(Extracted data entries)
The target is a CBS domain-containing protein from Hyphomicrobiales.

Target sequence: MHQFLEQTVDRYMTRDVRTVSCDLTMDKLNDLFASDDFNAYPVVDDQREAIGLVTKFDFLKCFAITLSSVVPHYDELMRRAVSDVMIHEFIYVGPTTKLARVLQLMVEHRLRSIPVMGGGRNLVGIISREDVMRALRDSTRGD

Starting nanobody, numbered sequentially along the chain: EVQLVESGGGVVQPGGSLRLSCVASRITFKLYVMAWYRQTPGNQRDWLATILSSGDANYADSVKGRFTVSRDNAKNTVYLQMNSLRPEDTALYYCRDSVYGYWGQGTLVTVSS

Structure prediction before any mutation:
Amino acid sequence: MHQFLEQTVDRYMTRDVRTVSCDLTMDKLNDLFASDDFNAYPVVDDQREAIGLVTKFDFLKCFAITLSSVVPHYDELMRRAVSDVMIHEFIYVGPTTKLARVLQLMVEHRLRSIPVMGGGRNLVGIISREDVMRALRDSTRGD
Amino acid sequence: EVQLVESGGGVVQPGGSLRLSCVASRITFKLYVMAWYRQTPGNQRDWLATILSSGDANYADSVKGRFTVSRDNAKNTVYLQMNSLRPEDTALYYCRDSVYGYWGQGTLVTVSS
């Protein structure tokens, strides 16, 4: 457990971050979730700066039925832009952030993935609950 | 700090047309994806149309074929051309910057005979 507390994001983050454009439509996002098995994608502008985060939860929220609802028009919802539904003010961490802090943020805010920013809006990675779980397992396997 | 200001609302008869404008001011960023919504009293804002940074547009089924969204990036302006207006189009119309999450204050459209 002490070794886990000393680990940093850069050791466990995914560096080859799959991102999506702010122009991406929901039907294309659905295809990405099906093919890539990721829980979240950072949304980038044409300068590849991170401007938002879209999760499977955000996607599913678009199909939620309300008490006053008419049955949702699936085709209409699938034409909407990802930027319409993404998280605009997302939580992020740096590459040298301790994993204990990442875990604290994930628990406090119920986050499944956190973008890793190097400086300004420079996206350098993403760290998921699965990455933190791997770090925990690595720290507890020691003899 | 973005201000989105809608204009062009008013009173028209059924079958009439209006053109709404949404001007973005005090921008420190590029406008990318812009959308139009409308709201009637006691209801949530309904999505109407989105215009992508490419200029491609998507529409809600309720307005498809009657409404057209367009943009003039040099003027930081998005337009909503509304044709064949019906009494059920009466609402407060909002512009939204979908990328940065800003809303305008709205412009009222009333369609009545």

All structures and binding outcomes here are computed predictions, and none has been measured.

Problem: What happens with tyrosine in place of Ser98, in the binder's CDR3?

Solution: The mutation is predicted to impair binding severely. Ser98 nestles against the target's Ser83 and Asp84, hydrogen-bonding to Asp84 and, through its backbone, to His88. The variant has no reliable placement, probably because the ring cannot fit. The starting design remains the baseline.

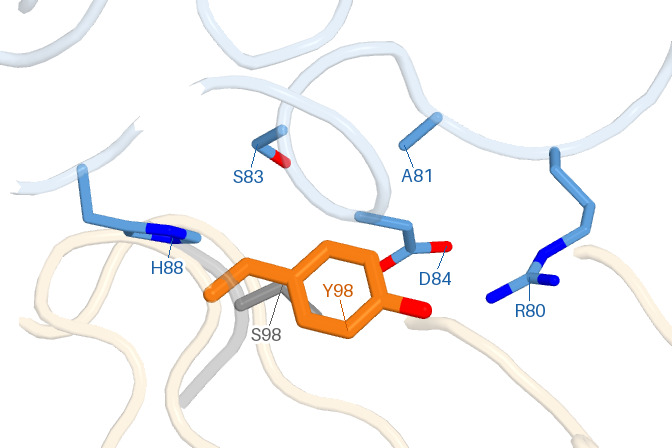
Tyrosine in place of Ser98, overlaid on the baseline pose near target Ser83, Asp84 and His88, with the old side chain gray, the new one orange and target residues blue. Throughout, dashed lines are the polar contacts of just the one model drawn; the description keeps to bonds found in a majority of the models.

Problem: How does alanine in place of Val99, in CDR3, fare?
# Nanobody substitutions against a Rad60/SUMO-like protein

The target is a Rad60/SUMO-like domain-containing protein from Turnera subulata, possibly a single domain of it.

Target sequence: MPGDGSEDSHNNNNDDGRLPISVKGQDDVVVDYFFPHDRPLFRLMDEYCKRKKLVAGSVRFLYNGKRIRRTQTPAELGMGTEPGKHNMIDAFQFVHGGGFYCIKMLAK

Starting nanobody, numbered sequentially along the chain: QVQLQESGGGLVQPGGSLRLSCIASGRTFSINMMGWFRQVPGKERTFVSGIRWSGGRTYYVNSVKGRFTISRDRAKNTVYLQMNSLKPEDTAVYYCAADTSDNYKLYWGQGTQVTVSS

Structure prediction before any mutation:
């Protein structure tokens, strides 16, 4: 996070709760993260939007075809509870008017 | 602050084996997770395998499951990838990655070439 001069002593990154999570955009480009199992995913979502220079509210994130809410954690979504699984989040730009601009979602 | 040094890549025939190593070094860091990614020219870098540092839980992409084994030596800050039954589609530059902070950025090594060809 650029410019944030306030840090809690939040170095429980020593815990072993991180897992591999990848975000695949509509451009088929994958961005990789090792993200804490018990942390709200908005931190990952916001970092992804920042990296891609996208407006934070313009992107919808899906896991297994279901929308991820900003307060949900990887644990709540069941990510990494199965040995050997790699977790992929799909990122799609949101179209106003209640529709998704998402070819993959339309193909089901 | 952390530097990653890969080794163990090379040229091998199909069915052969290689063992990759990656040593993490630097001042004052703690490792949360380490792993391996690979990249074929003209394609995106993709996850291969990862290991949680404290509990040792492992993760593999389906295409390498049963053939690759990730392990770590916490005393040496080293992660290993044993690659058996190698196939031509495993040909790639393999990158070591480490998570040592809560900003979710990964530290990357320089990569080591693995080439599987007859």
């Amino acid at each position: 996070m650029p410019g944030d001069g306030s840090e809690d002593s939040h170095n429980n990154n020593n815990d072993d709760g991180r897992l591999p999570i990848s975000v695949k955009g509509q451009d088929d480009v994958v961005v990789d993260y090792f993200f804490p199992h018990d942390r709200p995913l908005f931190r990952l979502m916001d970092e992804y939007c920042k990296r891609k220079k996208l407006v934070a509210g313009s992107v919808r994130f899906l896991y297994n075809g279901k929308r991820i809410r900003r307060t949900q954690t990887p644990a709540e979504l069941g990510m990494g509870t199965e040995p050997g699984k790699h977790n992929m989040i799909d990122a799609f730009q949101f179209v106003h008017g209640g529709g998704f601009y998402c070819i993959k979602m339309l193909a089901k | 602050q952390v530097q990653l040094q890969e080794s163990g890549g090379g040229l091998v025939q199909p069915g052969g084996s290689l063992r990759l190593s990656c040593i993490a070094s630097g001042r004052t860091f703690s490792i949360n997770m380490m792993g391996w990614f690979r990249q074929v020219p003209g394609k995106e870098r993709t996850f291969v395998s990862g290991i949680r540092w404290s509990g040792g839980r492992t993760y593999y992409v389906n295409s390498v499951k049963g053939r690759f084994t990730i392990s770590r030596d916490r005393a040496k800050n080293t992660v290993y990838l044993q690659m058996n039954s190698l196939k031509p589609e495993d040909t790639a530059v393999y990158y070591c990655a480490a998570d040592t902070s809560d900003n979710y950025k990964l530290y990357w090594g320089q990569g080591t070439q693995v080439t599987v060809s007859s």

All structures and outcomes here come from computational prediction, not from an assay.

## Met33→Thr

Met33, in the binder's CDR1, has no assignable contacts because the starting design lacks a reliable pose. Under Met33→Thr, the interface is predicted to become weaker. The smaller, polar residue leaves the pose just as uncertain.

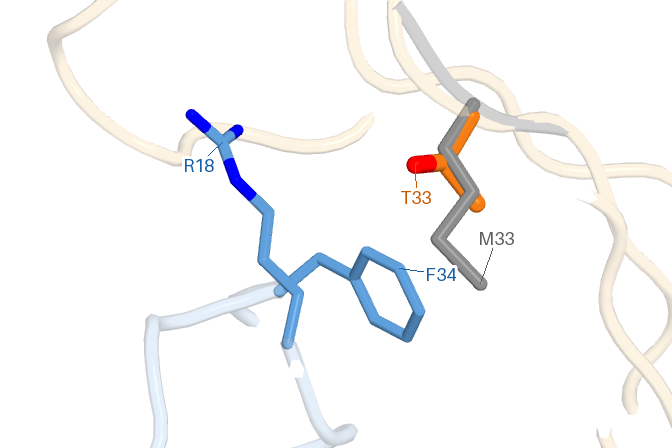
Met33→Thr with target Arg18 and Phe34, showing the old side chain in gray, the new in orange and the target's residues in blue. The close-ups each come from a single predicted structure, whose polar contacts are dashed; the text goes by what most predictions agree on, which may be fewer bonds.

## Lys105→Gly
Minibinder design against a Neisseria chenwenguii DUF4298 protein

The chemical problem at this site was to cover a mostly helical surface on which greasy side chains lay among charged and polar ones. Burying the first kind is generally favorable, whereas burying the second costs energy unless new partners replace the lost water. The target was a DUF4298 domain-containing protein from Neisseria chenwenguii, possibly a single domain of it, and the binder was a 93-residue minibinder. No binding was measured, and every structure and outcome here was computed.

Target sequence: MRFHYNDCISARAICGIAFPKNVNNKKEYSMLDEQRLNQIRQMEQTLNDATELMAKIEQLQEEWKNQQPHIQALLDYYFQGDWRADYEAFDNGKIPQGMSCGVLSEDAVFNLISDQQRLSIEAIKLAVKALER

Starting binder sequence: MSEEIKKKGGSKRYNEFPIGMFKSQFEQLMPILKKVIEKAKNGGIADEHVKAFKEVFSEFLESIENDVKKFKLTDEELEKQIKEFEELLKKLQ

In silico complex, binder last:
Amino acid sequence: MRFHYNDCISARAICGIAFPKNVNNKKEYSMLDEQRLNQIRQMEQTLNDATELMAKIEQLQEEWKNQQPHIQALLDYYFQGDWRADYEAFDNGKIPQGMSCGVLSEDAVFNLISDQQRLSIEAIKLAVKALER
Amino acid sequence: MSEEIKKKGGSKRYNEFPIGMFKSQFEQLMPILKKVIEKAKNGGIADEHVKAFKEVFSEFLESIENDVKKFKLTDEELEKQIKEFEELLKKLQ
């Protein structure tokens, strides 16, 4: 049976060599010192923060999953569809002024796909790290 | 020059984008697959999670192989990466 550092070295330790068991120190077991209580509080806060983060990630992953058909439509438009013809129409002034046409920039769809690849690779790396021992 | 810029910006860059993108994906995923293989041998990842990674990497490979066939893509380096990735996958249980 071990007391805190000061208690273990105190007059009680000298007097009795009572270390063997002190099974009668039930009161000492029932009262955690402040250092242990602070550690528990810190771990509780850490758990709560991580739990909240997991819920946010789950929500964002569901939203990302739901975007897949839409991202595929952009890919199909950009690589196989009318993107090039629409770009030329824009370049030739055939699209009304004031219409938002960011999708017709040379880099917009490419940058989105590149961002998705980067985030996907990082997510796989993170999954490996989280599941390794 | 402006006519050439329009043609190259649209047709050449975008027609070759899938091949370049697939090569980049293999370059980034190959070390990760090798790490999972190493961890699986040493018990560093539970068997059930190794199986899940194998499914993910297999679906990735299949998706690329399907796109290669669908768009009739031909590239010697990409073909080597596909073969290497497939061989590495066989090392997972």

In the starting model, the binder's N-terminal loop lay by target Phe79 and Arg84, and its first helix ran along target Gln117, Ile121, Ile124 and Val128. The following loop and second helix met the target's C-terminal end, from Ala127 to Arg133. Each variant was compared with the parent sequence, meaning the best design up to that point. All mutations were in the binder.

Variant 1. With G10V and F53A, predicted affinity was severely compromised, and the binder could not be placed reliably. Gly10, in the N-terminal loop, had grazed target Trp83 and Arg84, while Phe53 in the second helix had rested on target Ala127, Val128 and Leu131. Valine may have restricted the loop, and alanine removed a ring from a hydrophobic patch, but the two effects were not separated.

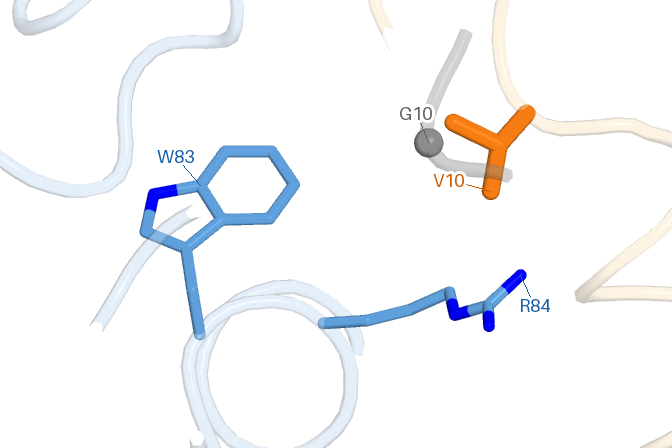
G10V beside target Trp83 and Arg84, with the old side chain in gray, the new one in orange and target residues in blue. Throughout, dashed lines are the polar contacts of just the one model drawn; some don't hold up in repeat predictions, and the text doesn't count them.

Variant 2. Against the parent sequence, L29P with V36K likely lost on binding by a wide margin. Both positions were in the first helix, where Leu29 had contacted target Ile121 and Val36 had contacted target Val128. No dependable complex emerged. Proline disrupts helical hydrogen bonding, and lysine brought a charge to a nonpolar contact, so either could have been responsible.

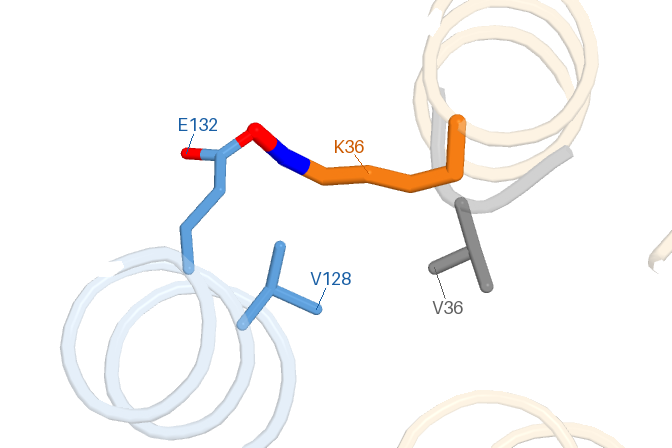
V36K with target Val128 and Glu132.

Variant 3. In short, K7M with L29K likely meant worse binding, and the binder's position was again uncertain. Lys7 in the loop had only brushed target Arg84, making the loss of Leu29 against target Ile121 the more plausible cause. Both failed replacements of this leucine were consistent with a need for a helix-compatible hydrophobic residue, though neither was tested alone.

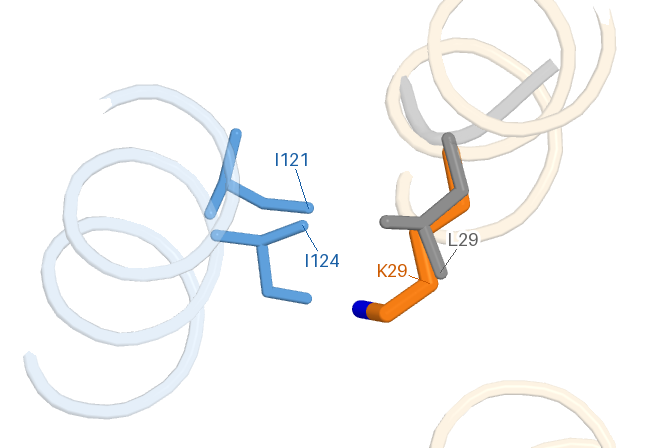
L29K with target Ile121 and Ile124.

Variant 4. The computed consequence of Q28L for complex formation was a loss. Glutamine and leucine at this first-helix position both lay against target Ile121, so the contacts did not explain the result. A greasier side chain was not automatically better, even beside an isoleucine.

ACTIVITY. Where a line in the records above contains the string "outcomes", copy that line.

WRITTEN SOLUTION.
All structures and binding outcomes here are computed predictions, and none has been measured.
All structures and outcomes here come from computational prediction, not from an assay.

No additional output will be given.